### What this task involves
Every entry is to be reproduced word for word, but the images are not.

### The data

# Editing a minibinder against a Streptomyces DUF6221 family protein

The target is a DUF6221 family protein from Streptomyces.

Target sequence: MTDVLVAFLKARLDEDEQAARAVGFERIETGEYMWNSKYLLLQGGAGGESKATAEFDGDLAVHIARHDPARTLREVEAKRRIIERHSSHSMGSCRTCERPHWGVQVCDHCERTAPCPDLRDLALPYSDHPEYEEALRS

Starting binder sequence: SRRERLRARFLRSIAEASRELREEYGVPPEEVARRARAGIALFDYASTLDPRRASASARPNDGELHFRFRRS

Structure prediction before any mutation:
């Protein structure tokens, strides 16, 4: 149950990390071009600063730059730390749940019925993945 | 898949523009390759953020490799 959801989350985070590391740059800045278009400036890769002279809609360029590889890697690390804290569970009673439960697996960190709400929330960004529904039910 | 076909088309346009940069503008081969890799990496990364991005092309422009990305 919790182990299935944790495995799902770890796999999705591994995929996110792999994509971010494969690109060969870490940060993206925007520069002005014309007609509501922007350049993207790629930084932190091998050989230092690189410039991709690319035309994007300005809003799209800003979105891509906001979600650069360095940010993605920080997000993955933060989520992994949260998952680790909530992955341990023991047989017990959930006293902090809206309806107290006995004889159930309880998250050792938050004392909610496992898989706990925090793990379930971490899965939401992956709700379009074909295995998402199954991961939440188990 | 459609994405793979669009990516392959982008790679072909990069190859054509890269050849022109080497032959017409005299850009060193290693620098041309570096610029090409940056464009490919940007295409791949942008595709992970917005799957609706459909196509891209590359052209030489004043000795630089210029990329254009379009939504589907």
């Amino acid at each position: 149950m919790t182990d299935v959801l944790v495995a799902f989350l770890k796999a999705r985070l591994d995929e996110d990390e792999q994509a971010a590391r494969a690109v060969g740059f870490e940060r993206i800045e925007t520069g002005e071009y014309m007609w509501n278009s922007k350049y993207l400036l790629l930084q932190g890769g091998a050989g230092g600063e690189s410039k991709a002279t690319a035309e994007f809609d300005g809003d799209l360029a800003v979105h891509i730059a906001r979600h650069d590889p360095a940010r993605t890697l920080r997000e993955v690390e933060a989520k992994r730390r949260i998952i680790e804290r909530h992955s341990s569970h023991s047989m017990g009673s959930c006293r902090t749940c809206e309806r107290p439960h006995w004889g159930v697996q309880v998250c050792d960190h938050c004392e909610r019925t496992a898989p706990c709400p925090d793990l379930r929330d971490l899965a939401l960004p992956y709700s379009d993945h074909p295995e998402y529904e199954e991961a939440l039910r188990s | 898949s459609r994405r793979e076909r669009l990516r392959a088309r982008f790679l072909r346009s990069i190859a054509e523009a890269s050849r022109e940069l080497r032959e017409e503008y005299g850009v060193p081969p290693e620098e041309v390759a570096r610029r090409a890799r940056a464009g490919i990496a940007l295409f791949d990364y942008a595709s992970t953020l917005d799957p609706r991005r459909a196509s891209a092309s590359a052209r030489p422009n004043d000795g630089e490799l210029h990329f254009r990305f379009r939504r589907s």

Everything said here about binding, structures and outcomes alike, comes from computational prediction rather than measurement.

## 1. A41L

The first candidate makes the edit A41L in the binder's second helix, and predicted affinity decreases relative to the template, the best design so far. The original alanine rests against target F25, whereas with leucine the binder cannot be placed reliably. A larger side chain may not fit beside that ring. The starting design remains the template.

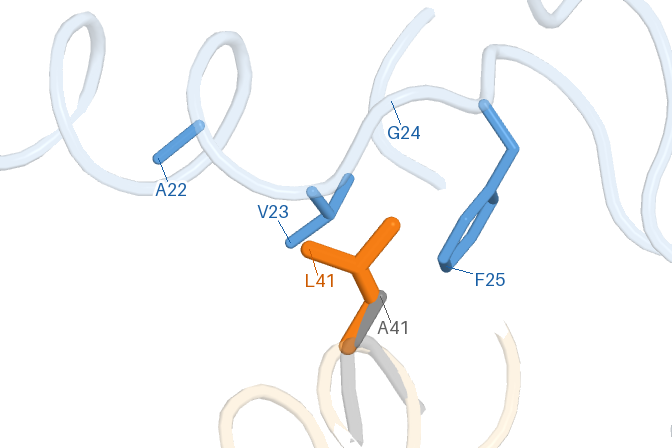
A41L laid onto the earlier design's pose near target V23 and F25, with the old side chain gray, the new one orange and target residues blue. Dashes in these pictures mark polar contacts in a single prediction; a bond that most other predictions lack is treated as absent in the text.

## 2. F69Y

### Answer to this task
# Editing a minibinder against a Streptomyces DUF6221 family protein

The target is a DUF6221 family protein from Streptomyces.

Target sequence: MTDVLVAFLKARLDEDEQAARAVGFERIETGEYMWNSKYLLLQGGAGGESKATAEFDGDLAVHIARHDPARTLREVEAKRRIIERHSSHSMGSCRTCERPHWGVQVCDHCERTAPCPDLRDLALPYSDHPEYEEALRS

Starting binder sequence: SRRERLRARFLRSIAEASRELREEYGVPPEEVARRARAGIALFDYASTLDPRRASASARPNDGELHFRFRRS

Structure prediction before any mutation:
């Protein structure tokens, strides 16, 4: 149950990390071009600063730059730390749940019925993945 | 898949523009390759953020490799 959801989350985070590391740059800045278009400036890769002279809609360029590889890697690390804290569970009673439960697996960190709400929330960004529904039910 | 076909088309346009940069503008081969890799990496990364991005092309422009990305 919790182990299935944790495995799902770890796999999705591994995929996110792999994509971010494969690109060969870490940060993206925007520069002005014309007609509501922007350049993207790629930084932190091998050989230092690189410039991709690319035309994007300005809003799209800003979105891509906001979600650069360095940010993605920080997000993955933060989520992994949260998952680790909530992955341990023991047989017990959930006293902090809206309806107290006995004889159930309880998250050792938050004392909610496992898989706990925090793990379930971490899965939401992956709700379009074909295995998402199954991961939440188990 | 459609994405793979669009990516392959982008790679072909990069190859054509890269050849022109080497032959017409005299850009060193290693620098041309570096610029090409940056464009490919940007295409791949942008595709992970917005799957609706459909196509891209590359052209030489004043000795630089210029990329254009379009939504589907």
């Amino acid at each position: 149950m919790t182990d299935v959801l944790v495995a799902f989350l770890k796999a999705r985070l591994d995929e996110d990390e792999q994509a971010a590391r494969a690109v060969g740059f870490e940060r993206i800045e925007t520069g002005e071009y014309m007609w509501n278009s922007k350049y993207l400036l790629l930084q932190g890769g091998a050989g230092g600063e690189s410039k991709a002279t690319a035309e994007f809609d300005g809003d799209l360029a800003v979105h891509i730059a906001r979600h650069d590889p360095a940010r993605t890697l920080r997000e993955v690390e933060a989520k992994r730390r949260i998952i680790e804290r909530h992955s341990s569970h023991s047989m017990g009673s959930c006293r902090t749940c809206e309806r107290p439960h006995w004889g159930v697996q309880v998250c050792d960190h938050c004392e909610r019925t496992a898989p706990c709400p925090d793990l379930r929330d971490l899965a939401l960004p992956y709700s379009d993945h074909p295995e998402y529904e199954e991961a939440l039910r188990s | 898949s459609r994405r793979e076909r669009l990516r392959a088309r982008f790679l072909r346009s990069i190859a054509e523009a890269s050849r022109e940069l080497r032959e017409e503008y005299g850009v060193p081969p290693e620098e041309v390759a570096r610029r090409a890799r940056a464009g490919i990496a940007l295409f791949d990364y942008a595709s992970t953020l917005d799957p609706r991005r459909a196509s891209a092309s590359a052209r030489p422009n004043d000795g630089e490799l210029h990329f254009r990305f379009r939504r589907s």

Everything said here about binding, structures and outcomes alike, comes from computational prediction rather than measurement.

## 1. A41L

The first candidate makes the edit A41L in the binder's second helix, and predicted affinity decreases relative to the template, the best design so far. The original alanine rests against target F25, whereas with leucine the binder cannot be placed reliably. A larger side chain may not fit beside that ring. The starting design remains the template.

A41L laid onto the earlier design's pose near target V23 and F25, with the old side chain gray, the new one orange and target residues blue. Dashes in these pictures mark polar contacts in a single prediction; a bond that most other predictions lack is treated as absent in the text.

## 2. F69Y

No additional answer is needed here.